Obezitenin biyolojik, psikolojik ve sosyal faktörlerin bir arada etkisiyle geliştiğini vurgulayan Yılbaş, bu nedenle mücadelede çok yönlü ve multidisipliner bir yaklaşım gerektiğini belirtti. Ayrıca, psikolojik boyutun da ihmali edilmemesi gerektiğinin altını çizdi.
Yapılan araştırmalara göre, yüksek kalorili, tuzlu, yağlı ve şekerli gıdaların beyin ödül sistemindeki dopaminerjik yapılar üzerinde uyarıcı etkisi olduğu belirlendi.
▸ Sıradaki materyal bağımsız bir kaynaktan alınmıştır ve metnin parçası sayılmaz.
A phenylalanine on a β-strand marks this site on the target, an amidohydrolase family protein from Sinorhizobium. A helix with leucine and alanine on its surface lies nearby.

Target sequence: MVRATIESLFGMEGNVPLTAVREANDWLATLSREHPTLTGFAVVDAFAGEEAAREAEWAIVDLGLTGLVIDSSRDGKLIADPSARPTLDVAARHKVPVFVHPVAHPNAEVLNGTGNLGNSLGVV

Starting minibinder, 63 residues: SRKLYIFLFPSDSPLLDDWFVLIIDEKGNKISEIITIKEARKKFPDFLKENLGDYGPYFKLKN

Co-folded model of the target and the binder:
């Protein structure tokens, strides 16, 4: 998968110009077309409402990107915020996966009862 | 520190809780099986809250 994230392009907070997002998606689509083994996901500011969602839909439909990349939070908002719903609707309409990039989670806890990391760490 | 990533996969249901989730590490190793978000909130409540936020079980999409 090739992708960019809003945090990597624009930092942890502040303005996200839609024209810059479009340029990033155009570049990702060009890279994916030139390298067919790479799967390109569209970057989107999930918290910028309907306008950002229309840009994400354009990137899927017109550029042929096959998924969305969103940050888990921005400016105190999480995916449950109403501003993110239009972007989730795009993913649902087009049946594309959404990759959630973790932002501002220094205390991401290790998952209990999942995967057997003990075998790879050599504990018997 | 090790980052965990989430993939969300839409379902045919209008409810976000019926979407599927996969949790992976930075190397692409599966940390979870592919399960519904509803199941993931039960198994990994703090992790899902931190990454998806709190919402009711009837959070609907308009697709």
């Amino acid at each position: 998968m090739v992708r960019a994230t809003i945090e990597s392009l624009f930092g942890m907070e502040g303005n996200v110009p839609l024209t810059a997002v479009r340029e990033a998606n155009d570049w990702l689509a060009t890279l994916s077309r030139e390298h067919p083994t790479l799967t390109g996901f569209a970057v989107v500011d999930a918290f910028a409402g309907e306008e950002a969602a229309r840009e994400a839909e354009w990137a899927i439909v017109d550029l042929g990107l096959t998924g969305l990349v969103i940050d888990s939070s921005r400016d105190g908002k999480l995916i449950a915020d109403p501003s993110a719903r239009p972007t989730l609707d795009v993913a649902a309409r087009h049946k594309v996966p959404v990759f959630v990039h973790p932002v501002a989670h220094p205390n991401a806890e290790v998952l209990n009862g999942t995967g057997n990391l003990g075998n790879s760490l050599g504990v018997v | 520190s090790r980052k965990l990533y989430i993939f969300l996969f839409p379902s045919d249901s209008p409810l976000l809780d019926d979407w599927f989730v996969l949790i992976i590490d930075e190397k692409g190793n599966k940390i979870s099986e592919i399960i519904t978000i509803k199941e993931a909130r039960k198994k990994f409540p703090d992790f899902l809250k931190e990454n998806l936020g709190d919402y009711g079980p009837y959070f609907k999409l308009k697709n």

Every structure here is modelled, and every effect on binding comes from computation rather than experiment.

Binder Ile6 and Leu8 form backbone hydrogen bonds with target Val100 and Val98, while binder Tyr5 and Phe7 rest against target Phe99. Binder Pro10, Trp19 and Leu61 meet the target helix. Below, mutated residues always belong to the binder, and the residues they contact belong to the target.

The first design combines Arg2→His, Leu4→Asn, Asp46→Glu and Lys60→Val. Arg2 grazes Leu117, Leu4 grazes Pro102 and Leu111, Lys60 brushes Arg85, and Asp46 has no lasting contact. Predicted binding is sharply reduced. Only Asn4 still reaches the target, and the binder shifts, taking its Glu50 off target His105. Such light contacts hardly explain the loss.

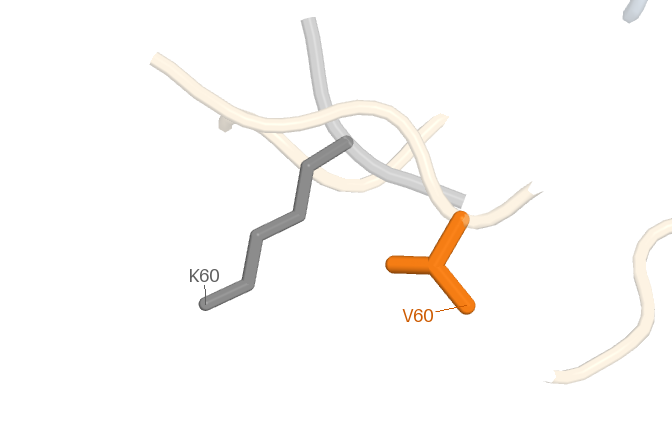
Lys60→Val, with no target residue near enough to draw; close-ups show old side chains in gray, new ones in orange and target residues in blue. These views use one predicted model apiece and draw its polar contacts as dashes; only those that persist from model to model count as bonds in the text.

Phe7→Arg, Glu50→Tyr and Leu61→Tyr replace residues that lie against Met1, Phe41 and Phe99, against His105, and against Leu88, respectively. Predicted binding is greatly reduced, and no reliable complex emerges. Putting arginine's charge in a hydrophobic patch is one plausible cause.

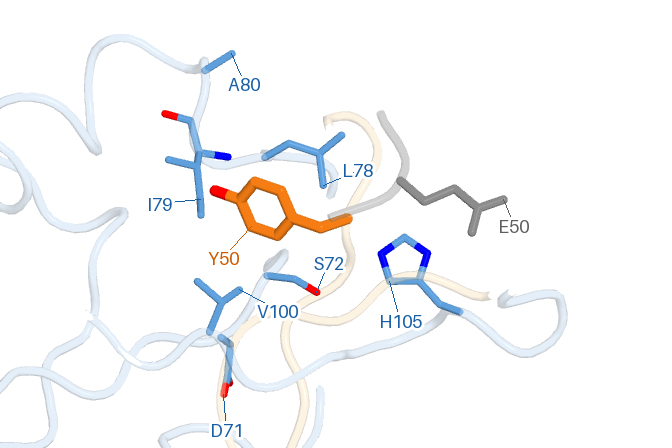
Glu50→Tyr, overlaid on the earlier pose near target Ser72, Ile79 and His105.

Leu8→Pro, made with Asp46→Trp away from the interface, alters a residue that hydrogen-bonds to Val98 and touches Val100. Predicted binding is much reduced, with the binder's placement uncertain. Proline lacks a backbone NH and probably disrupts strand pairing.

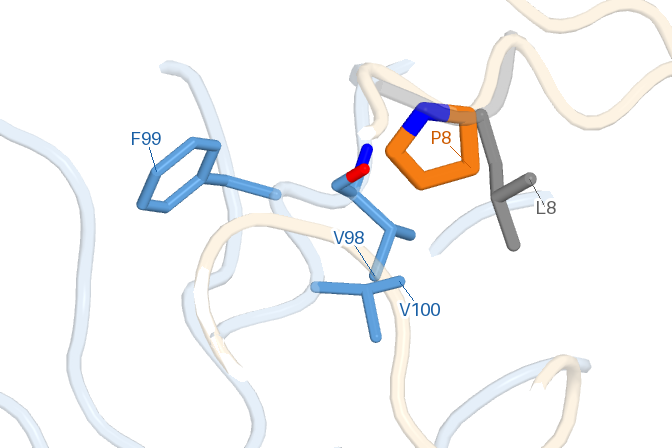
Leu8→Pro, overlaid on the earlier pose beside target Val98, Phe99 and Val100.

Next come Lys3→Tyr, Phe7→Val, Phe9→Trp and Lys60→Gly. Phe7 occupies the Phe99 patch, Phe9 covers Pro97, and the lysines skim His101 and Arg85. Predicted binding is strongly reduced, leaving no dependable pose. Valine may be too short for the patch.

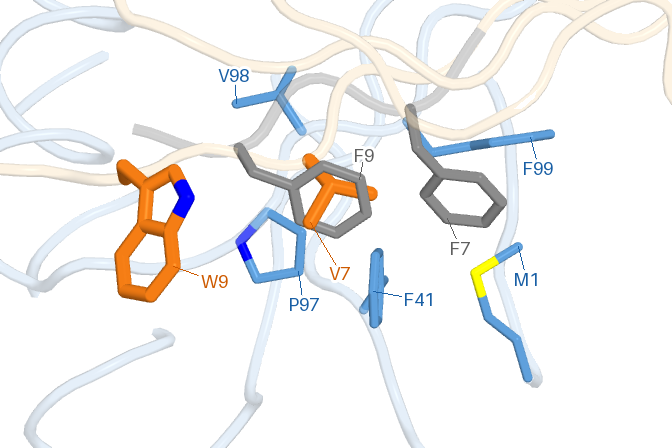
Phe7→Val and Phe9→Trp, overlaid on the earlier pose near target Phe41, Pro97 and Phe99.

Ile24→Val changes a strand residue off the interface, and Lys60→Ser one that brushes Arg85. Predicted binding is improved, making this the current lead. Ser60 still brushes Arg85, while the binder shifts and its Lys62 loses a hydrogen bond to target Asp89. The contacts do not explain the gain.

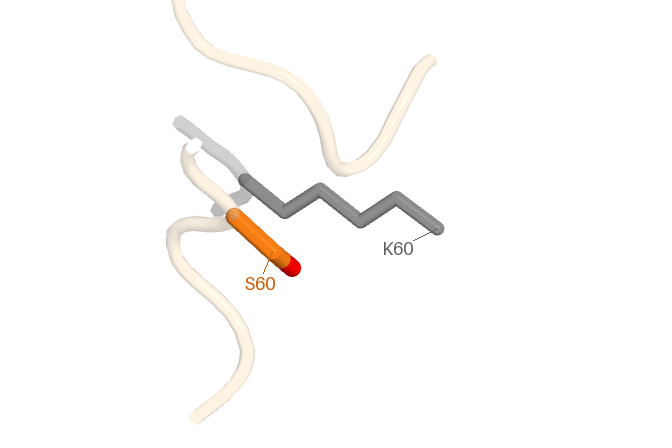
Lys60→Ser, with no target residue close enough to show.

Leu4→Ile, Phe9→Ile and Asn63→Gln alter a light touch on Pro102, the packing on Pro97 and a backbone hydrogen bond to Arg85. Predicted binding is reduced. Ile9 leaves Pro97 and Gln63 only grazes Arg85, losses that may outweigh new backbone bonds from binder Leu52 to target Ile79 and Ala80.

Bu durum bireylerde anlık haz, gevşeme ve rahatlama sağlarken, kronik stres yaşayanlarda ise iştahın artmasına neden olabiliyor.
Teknoloji Bağımlılığı ve Obezite İlişkisi
Doç. Dr. Yılbaş, obez bireylerin toplumda damgalanmasının sosyal izolasyona ve yalnızlaşmaya neden olduğunu belirterek, toplumsal farkındalığın artırılması gerektiğini vurguladı. “Tıkanırcasına yeme bozukluğu”na da değinen Yılbaş, bu durumun obeziteye yol açabileceğini söyledi.
Özellikle teknoloji bağımlılığının, obezite ile kalp ve damar hastalıkları arasındaki ilişkiyi artırdığına dikkat çeken Doç. Dr. Yılbaş, çocukların aktif olabilecekleri hobiler ve sportif aktivitelere yönlendirilmesinin önemine değindi. Yemek sırasında çocukların önüne teknolojik cihazların konulmasının, yeme farkındalığını azaltabileceğini ve uzun vadede sorunlara yol açabileceğini belirtti.